Photoactivation Properties of Self-n-Doped Perylene Diimides: Concentration-dependent Radical Anion and Dianion Formation

Abstract

Perylene diimides (PDIs) have garnered attention as organic photocatalysts in recent years for their ability to drive challenging synthetic transformations, such as aryl halide reduction and olefin iodoperfluoroalkylation. Previous work in this area employs spectator pendant groups attached to the imide nitrogen positions of PDIs that are only added to impart solubility. In this work, we employ electron-rich ammonium iodide or ammonium hydroxide pendant groups capable of self-n-doping the PDI core to form radical anions (R ^•- ) and dianions (D ^••2- ). We observe R ^•- formation is favored at low concentrations where aliphatic linkers are able to freely rotate, while D ^••2- formation is favored at elevated concentrations likely due to Coulombic stabilization between adjacent chromophores in a similar manner to that of Kasha exciton stabilization.

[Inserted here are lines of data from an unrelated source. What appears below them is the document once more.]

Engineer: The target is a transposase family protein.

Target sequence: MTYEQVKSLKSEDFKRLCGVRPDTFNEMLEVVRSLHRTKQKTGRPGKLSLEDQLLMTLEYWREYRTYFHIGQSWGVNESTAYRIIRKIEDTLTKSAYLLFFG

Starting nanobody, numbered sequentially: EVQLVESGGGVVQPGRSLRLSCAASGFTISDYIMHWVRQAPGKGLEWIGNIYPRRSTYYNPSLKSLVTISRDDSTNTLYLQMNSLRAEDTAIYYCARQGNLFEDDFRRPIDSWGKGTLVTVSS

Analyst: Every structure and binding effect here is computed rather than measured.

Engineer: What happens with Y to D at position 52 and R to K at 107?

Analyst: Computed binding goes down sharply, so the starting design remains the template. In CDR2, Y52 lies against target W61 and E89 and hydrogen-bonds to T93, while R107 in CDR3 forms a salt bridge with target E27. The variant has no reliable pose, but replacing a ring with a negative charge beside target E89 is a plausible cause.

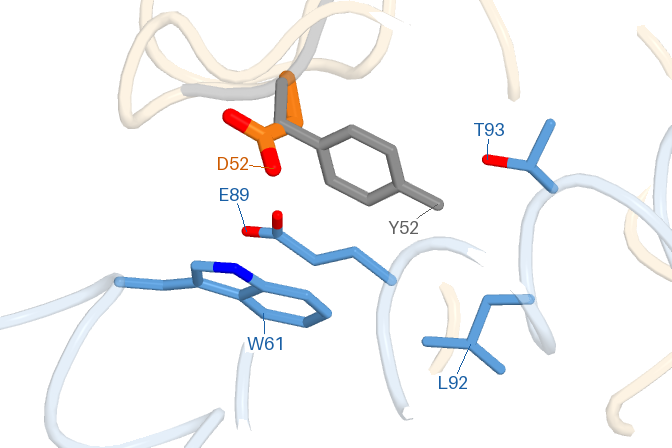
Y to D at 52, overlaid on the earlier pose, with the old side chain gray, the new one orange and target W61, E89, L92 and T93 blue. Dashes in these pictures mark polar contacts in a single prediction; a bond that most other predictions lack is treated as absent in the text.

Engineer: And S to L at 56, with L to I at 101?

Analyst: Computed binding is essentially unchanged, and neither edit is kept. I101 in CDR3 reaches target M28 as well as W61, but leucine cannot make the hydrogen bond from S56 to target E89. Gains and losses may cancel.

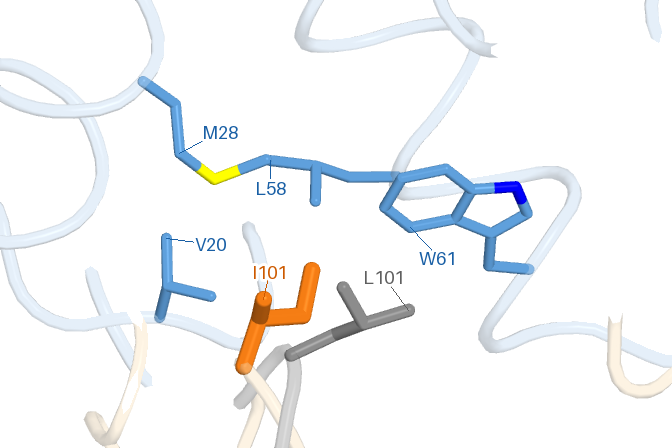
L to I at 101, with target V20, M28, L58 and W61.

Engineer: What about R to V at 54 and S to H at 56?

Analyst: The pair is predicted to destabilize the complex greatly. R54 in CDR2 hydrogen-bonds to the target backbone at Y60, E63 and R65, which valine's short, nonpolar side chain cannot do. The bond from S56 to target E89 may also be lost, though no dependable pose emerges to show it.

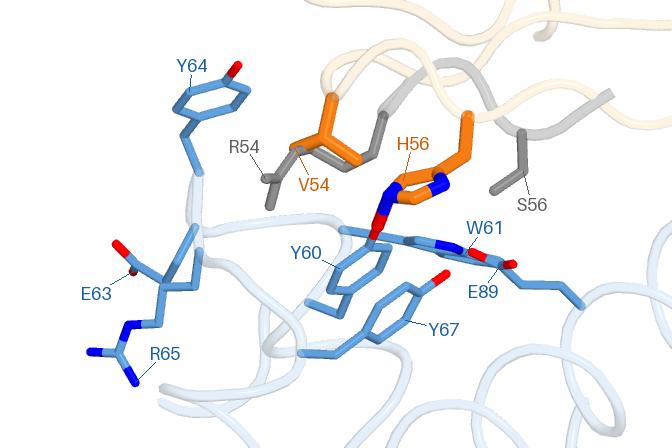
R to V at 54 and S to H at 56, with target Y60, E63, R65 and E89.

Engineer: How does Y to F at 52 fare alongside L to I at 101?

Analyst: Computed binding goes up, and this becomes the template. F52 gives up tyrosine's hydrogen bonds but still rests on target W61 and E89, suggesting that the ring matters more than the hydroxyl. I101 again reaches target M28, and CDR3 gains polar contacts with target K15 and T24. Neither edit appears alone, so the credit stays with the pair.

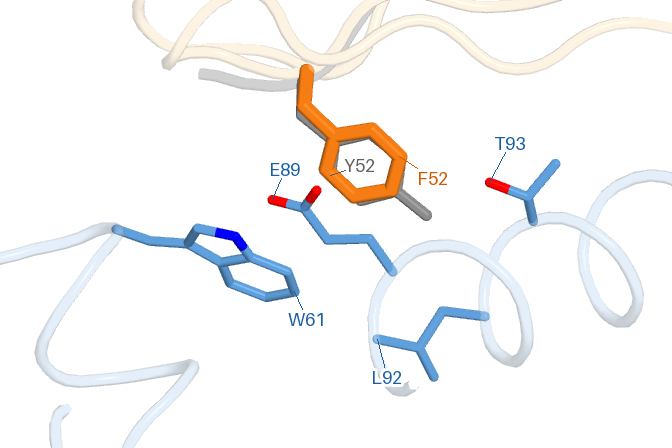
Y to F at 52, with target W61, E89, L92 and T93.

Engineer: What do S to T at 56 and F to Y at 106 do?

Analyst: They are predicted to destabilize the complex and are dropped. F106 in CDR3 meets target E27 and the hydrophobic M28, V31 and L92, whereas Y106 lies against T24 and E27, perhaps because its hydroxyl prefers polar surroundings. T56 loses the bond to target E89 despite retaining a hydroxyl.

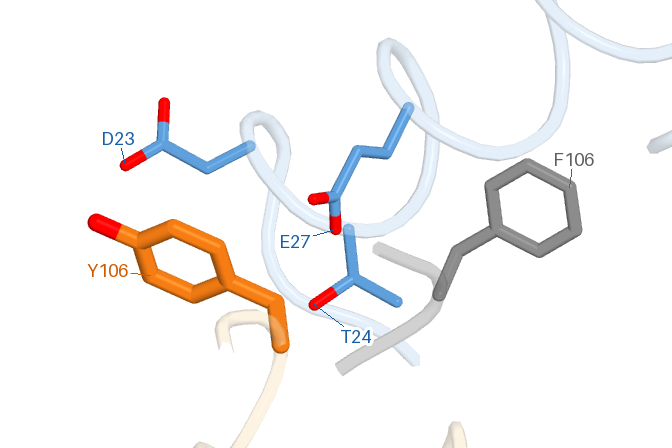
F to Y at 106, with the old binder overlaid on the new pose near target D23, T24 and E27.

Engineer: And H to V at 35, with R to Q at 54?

Cyclic voltammetric measurements are consistent with steric encumbrance increasing the Lewis basicity of anions through Coulombic destabilization. However, sterics also inhibit dianion formation by disrupting aggregation. Finally, femtosecond transient absorption measurements reveal that low wavelength excitation (400 nm) preferentially favors the excitation of R ^•- to the strongly reducing doublet excited state ²[R ^•- ]*. In contrast, higher wavelength excitation (520 nm) favors the formation of the singlet excited state ¹[N]*. These findings highlight the importance of dopant architecture, counterion selection, excitation wavelength, and concentration on R ^•- and D ^••2- formation, which has substantial implications for future photocatalytic applications. We anticipate these findings will enable more efficient systems based on self-n-doped PDIs.

Figure 1

(A) Chemical structures of the self-doped PDIs investigated in this work. The naming scheme denotes the degree of steric encumbrance in alphabetical order, followed by the carbon chain length, and finally the counterion (e.g., A2I, A2OH, etc). (B) Absorption spectra of A2I measured in the dark and (C) after 90 min of irradiation with a 405 nm lamp. (D) Absorption spectra of A2OH measured in the dark and (E) after 90 min of irradiation with a 405 nm lamp. Sample concentrations are denoted in the legend.

Figure 2

(A) Percentage radical anion abundance in iodide samples of varying concentration after 90 min of irradiation with a 405 nm lamp. (B) Percentage dianion abundance in A2OH and B2OH both before and after irradiation with a 405 nm lamp.

Figure 3

Graphical depiction of the doping mechanism. First, the neutral perylene core N is photoexcited to ¹[N]*. The anion then transfers an electron to ¹[N]*, thereby reducing it to generate R^•–.

Figure 4

Graphical representations of concentration-dependent doping (A) in the low and (B) high concentration regimes.

Figure 5

Cyclic voltammograms of (A) A2I and (B) A2OH in the dark and after various photoirradiation timepoints indicated in the legend. Each solution was measured at 10 μM in DMF and 100 mM tetrabutylammonium hexafluorophosphate (TBAPF₆) as a supporting electrolyte with ferrocene as an external standard reference potential, since a Ag/Ag⁺ quasi-reference electrode was used. Scan rate: 100 mV/s.

Figure 6

(A) Femtosecond transient absorption maps and spectra for A2OH pumped at 520 nm and (B) 400 nm and were not exposed to any other light sources. (C) Energy level diagrams depicting the two pathways activated by the different excitation wavelengths. Pumping at 520 nm (left) bleaches the S₀ → S₁ transition of N accompanied by stimulated emission and a S₁ → S_n absorption transient of ¹[N]* centered at 700 nm. In contrast, pumping at 400 nm (right) bleaches the D₀ → D₁ transition of R^•– and is accompanied by the transient absorption of the ground-state excitation.